### SUPPLIED DATA
============================================================

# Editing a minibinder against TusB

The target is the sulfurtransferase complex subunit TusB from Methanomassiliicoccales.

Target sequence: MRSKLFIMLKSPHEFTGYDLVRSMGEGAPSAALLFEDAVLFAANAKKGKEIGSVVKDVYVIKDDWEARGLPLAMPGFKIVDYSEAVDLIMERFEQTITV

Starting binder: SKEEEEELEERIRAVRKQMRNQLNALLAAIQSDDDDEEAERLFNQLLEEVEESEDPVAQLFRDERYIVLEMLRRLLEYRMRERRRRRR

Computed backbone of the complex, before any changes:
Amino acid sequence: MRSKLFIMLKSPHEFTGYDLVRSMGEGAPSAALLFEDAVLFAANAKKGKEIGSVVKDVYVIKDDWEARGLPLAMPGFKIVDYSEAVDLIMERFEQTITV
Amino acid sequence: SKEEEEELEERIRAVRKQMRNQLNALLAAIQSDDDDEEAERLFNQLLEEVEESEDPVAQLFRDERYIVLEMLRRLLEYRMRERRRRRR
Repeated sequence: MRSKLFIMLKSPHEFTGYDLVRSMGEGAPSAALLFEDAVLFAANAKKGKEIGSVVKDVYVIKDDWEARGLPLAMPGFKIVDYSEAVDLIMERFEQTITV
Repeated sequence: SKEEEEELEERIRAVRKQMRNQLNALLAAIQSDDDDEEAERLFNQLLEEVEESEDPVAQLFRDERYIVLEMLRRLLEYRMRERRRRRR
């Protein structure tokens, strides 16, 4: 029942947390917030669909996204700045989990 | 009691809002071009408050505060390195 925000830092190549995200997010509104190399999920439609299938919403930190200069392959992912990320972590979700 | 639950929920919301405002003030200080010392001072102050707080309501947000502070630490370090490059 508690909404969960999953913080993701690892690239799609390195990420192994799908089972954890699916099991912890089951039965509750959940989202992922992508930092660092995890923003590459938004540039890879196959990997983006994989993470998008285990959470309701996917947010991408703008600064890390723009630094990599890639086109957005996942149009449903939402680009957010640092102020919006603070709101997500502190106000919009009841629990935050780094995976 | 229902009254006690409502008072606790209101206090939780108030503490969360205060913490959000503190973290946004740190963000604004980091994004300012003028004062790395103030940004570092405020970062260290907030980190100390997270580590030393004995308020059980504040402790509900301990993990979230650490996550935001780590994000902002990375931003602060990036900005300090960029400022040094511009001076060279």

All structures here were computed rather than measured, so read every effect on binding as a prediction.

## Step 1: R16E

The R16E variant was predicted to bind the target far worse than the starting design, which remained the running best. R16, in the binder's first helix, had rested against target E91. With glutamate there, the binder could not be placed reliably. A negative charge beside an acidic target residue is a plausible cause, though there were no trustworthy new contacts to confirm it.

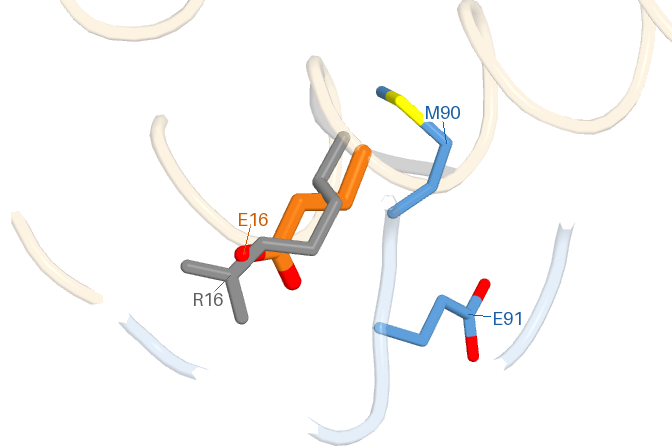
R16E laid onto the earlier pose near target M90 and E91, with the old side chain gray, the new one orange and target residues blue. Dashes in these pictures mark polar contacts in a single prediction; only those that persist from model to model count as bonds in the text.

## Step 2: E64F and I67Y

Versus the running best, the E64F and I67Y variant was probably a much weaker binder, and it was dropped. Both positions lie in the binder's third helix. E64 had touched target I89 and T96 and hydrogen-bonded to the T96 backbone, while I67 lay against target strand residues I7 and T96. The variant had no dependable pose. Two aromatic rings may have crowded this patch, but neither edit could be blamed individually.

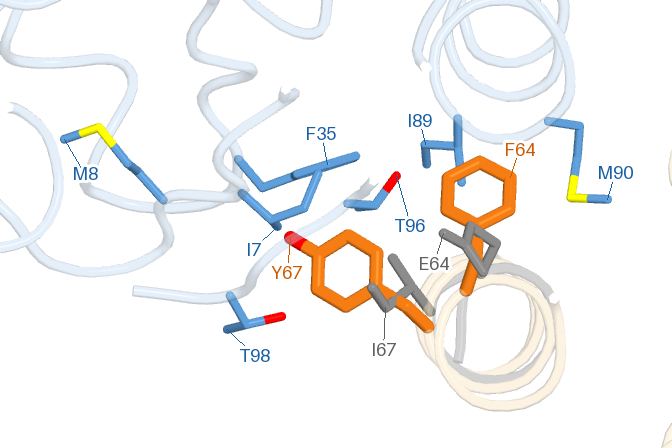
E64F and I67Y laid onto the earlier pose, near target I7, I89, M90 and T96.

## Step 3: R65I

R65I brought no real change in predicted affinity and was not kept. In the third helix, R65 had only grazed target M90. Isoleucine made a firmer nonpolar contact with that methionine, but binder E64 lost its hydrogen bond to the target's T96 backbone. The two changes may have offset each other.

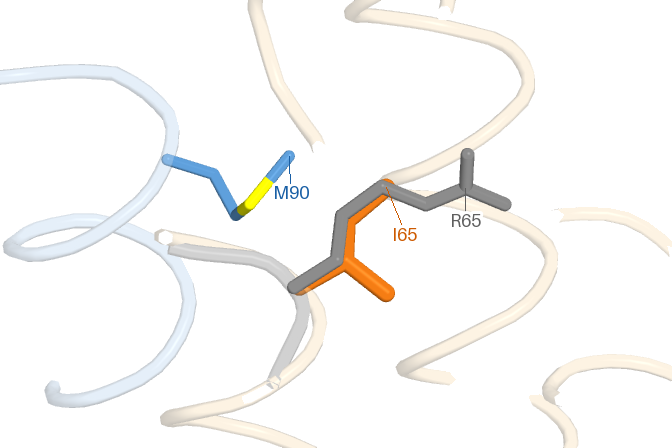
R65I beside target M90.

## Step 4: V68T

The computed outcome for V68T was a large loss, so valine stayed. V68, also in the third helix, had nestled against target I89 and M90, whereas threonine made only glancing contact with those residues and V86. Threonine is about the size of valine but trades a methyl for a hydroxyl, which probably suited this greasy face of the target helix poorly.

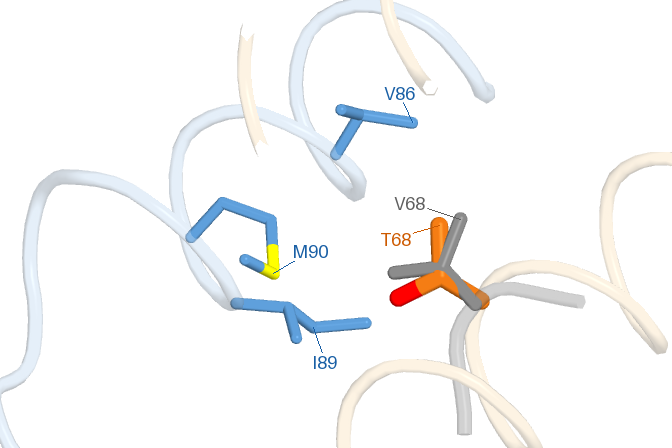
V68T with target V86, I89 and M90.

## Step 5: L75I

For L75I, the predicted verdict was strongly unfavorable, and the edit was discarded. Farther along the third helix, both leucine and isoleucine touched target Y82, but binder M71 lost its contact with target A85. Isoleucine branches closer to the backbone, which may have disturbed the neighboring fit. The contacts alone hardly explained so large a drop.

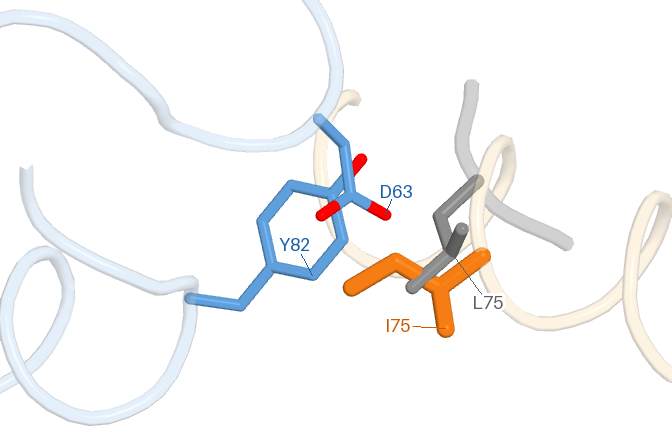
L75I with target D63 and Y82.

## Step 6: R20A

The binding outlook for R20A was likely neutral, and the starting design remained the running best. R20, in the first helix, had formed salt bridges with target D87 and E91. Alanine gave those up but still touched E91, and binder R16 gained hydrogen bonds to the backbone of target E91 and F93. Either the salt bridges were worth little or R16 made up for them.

============================================================

What are the lines of the data above that include the string "earlier"? Copy them.

R16E laid onto the earlier pose near target M90 and E91, with the old side chain gray, the new one orange and target residues blue. Dashes in these pictures mark polar contacts in a single prediction; only those that persist from model to model count as bonds in the text.
E64F and I67Y laid onto the earlier pose, near target I7, I89, M90 and T96.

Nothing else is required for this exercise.